I agree with Phil’s cogent summary and analysis, but I don’t think anyone he’s referring to in his blog post has suggested culture is a magic bullet. I think the common theme is paying bit more attention to culture in order to enhance foundation effectiveness … why bother with culture otherwise? So much philanthropic dialogue revolves around strategy, but we don’t often ask if our organizational culture and procedures actually align with our strategic intentions. Likewise, we may talk a good talk about diversity and transparency, but if the typical organizational culture of foundations essentially subverts those goals in myriad ways we shouldn’t be surprised when they fail to deliver.

Phil Buchanan
May 9, 2016

Thanks for your comment, Tom. I hope it was clear in my post that I was worrying about what can happen — not necessarily what the panelists said! I wrote: “The focus on culture should not be an end in itself. It’s about the work.

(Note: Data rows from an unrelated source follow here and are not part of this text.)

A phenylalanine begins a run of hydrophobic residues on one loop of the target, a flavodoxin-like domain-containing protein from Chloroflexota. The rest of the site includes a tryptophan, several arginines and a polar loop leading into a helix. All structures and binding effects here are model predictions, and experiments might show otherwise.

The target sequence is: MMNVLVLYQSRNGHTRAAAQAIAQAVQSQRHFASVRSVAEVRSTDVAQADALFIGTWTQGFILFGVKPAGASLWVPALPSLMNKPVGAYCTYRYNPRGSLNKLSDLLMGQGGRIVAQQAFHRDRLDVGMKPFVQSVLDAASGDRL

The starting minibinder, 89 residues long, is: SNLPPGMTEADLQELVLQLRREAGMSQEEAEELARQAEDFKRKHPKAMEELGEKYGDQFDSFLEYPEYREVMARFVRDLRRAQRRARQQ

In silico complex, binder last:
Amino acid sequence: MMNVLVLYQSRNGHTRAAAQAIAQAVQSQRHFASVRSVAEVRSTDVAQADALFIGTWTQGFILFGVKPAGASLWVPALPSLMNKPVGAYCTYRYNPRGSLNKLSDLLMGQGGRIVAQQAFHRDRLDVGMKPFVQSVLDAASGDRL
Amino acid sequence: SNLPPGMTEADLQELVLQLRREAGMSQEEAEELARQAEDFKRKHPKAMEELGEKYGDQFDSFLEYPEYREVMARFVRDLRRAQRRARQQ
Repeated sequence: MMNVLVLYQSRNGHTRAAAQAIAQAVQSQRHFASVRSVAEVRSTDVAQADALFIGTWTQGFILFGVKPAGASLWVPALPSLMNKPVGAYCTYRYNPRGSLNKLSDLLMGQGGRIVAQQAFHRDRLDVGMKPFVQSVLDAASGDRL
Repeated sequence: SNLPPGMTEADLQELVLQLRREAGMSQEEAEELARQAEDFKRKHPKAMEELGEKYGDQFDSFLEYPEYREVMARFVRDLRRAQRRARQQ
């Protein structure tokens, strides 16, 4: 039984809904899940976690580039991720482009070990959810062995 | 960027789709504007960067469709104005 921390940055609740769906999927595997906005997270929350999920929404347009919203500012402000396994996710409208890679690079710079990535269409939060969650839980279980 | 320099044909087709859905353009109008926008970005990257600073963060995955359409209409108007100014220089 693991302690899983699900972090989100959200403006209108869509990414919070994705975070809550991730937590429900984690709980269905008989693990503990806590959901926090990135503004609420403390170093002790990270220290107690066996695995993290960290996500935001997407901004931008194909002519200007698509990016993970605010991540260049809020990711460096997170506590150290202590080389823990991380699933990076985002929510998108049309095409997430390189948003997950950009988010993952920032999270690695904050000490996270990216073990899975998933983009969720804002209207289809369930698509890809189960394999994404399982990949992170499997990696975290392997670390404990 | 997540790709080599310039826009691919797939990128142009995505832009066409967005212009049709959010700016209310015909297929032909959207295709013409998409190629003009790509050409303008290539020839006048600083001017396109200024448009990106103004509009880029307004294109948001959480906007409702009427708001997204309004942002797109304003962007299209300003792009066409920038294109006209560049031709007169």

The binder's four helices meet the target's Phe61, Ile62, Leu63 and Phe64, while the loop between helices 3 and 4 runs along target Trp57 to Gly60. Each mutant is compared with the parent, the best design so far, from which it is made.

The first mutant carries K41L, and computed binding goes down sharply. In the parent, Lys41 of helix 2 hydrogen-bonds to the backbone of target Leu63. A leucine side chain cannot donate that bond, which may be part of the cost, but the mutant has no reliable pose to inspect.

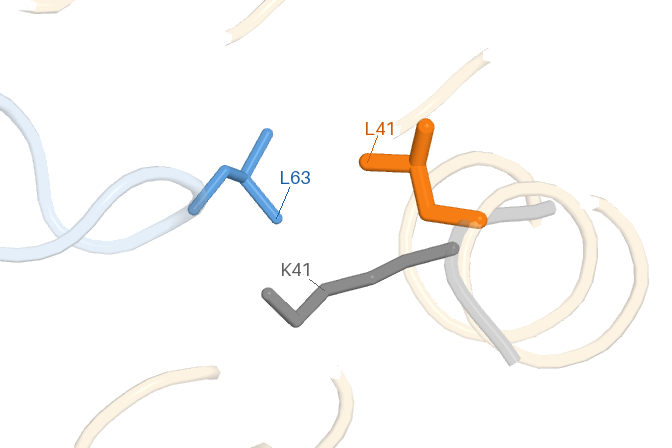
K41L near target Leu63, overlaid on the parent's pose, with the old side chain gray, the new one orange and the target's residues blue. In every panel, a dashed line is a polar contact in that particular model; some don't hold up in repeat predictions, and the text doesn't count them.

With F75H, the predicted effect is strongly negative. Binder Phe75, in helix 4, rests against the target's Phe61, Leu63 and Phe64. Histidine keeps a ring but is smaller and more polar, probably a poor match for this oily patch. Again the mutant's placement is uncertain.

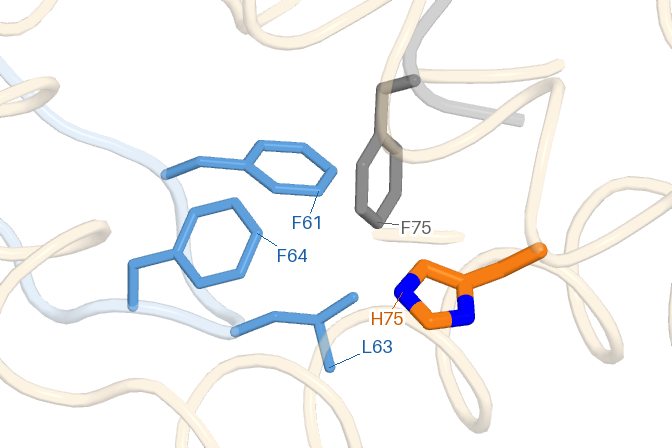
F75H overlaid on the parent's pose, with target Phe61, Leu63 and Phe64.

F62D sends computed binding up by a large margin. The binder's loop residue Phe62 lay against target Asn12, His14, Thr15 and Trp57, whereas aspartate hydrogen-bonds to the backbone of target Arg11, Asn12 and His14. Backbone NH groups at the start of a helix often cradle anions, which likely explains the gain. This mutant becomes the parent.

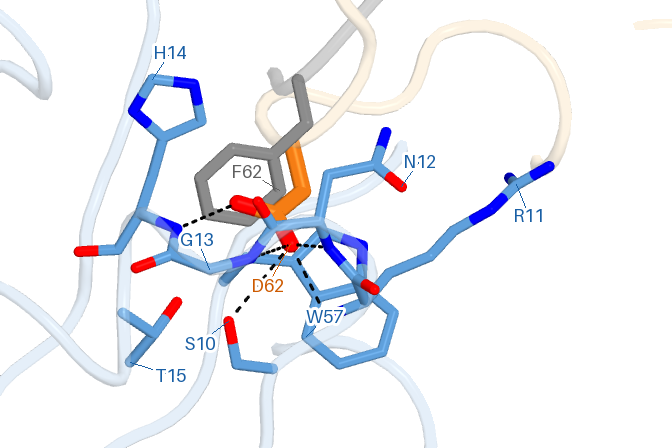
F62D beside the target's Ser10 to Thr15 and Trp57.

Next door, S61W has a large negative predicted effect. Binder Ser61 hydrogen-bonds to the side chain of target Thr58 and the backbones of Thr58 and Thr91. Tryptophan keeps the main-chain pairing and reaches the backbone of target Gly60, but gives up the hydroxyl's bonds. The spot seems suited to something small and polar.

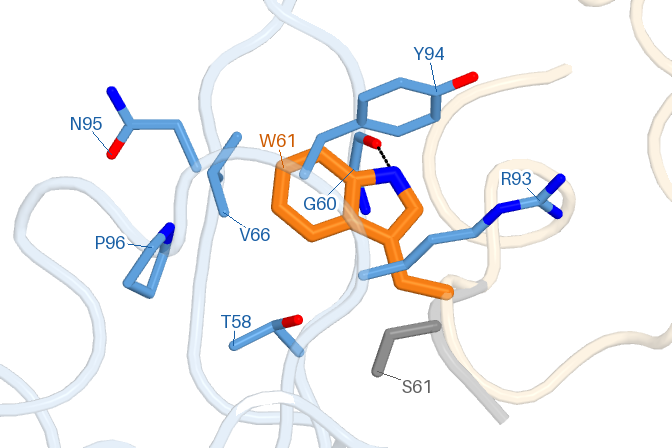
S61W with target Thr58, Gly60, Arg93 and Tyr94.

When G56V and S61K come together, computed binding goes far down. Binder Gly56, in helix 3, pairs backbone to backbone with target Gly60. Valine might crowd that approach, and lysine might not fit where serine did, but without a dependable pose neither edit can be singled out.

And, in fairness, Enright and the panelists certainly were making that argument, too.”)

I also hope it was clear that the articles I referenced, including yours, are in my view very helpful contributions in highlighting the importance of culture.

Just based on my experience over the past 15 years, however, I do worry about the tendency of folks to focus on a single thing as “the answer” — even when many of those writing or speaking about it don’t intend it that way and aren’t saying that. (This happens, I think. Impact investing comes to mind.)

And I worry about the potential for a focus on culture to be mis-applied in a way that feeds a certain insularity. As I noted, in the business literature I think there is an increasing backlash against what is seen by some as an over-emphasis on culture. That’s an interesting development and perspective, I think, especially since the session led off with an example from the business world.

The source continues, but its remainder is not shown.